Amy Webb is a quantitative futurist, founder of the Future Today Institute, and award-winning author of The Big Nine and The Signals Are Talking. She writes extensively about biotechnology, artificial intelligence, technology policy, and business strategy, regularly contributing to publications including Harvard Business Review, the New York Times, Wired, Fortune, Mother Jones, MIT Sloan Management Review, and others. Her future forecasting work has been featured in the Wall Street Journal, New York Times, Harvard Business Review, Fast Company, CNN, NPR, PBS and many more outlets. Her TED Talk has received more than 8 million views and she annually presents FTI’s Tech Trends Report in a keynote address at SXSW.
Andrew Hessel is a microbiologist and geneticist who has worked on the leading edge of genomics, bioinformatics, and synthetic biology. He is the co-founder of Humane Genomics Inc., a seed-stage company developing virus-based therapies for cancer. He is a co-founder of the Genome Project-write, the international scientific effort working to engineer large genomes, including the human genome. From 2012-2017 Andrew was the Distinguished Researcher at Autodesk Life Sciences. He has been Singularity University faculty since 2009. His goal is to help people better understand and use living systems to meet the needs of society.
About The Genesis Machine: Our Quest to Rewrite Life in the Age of Synthetic Biology
The breakthrough science of synthetic biology and its potential for helping solve humanity’s existential challenges, from climate change to the health and feeding of millions, and fighting the next viral outbreak before it becomes a global pandemic.
Synthetic biology is the promising and controversial technology platform that combines biology and artificial intelligence, opening up the potential to program biological systems much as we program computers.
Synthetic biology enables us not just to read and edit DNA – the technique of CRISPR – but also write it. Rather than life being “a beautiful game of chance”, synthetic biology creates the potential to control our genetic destiny, to say “no” to bad genes and build a veritable genetic app store for downloading and adding new capabilities into any cell, microbe, plant, or animal.
Amy Webb and Andrew Hessel’s riveting stories include: the work of scientists to develop plants that can be grown in sprawling indoor farms capable of feeding millions with a fraction of the usual resources required; a synthetic, self-regulating insulin that doesn’t require injections or a pump; life-altering regenerative, personalized medicine; and novel, durable solutions to climate change. There is also whimsy, such as the dream of some geneticists to “unextinct” the wooly mammoth.

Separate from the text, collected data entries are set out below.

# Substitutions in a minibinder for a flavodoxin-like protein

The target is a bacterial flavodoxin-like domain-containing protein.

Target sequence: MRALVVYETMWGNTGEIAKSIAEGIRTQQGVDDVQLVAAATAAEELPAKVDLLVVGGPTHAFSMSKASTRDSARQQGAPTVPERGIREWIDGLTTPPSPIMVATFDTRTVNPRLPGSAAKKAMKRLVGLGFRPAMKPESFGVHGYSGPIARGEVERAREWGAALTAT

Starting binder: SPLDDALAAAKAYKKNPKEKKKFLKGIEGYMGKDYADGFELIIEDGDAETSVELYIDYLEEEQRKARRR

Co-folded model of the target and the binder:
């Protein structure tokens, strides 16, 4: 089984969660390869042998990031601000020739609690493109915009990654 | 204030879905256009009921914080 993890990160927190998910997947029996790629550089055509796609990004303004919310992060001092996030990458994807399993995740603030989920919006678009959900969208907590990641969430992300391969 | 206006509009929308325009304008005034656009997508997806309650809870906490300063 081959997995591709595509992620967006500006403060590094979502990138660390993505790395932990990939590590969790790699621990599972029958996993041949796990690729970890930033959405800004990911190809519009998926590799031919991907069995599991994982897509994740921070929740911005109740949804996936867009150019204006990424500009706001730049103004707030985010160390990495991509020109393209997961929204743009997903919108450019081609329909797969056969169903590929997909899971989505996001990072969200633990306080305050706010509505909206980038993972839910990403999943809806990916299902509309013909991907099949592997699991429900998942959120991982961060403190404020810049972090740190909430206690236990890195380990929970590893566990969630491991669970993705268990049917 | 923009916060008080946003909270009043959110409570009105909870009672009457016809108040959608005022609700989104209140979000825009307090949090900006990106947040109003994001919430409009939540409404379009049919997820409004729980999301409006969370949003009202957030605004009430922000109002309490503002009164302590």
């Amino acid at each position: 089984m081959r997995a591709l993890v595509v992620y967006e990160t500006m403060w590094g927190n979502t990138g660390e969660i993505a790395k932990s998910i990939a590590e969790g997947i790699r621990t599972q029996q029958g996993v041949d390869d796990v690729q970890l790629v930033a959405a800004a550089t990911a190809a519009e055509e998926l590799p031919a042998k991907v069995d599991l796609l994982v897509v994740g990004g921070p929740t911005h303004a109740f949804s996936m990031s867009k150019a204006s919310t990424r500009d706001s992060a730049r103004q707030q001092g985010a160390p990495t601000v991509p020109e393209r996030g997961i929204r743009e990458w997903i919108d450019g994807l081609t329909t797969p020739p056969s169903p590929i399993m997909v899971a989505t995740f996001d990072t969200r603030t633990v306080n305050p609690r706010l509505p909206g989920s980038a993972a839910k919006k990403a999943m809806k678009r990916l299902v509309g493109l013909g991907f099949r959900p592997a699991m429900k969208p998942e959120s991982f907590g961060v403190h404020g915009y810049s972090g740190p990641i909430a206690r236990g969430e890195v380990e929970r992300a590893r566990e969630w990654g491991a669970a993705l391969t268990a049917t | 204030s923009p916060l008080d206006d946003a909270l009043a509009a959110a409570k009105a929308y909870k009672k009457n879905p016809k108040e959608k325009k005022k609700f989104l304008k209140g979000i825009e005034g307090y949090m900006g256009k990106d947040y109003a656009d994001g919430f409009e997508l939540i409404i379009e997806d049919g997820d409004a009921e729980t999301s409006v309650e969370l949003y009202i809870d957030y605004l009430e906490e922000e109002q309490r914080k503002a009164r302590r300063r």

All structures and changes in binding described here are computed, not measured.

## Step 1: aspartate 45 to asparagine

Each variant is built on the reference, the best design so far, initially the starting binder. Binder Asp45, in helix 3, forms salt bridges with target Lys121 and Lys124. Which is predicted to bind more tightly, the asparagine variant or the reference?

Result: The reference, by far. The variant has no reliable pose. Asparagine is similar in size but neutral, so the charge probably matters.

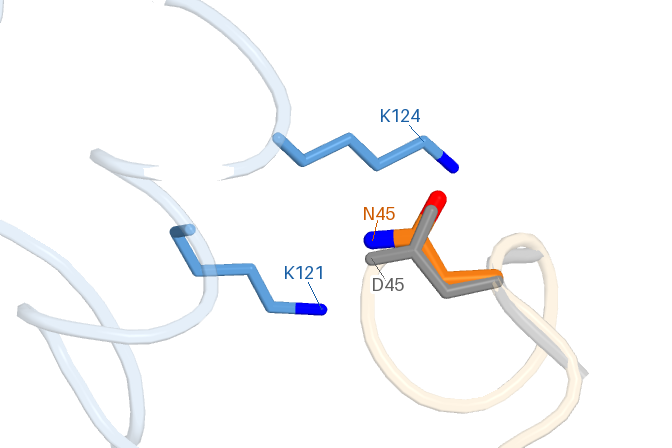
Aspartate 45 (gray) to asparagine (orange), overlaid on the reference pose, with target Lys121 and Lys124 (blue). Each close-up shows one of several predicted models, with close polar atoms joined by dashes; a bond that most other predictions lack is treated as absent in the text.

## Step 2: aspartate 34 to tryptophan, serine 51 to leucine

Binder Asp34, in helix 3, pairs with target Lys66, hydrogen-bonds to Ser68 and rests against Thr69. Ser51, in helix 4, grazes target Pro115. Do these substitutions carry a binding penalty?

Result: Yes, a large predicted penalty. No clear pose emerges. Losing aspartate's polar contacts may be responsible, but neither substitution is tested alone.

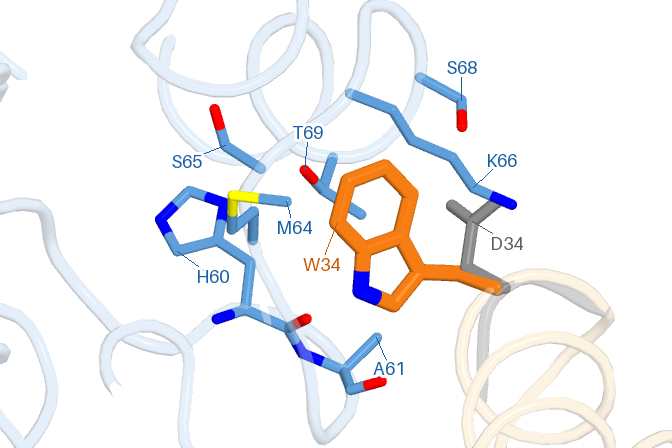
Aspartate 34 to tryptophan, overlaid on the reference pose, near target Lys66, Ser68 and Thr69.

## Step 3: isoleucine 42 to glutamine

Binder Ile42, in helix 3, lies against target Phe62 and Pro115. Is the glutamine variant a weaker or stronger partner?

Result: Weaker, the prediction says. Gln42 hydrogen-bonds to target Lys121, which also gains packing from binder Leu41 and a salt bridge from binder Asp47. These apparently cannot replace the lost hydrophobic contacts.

By examining both the science and the ethical, moral, and religious issues surrounding synthetic biology, Webb and Hessel provide the background for preventing its misuse by some to re-engineer their bodies and that of their children, further increasing the disturbing division and polarization of societies into the haves (the enhanced) and the have nots. They provide the background for making wise decisions about issues such as: whether to program novel viruses to fight diseases, what genetic privacy will look like, who will “own” living organisms, how companies should earn revenue from engineered cells, and how to contain a synthetic organism in a lab.
Whether we approve or disapprove of synthetic biology, it is coming. Now, we need to understand its promise and peril. Webb and Hessel help us understand the science as well as the political and societal issues involved.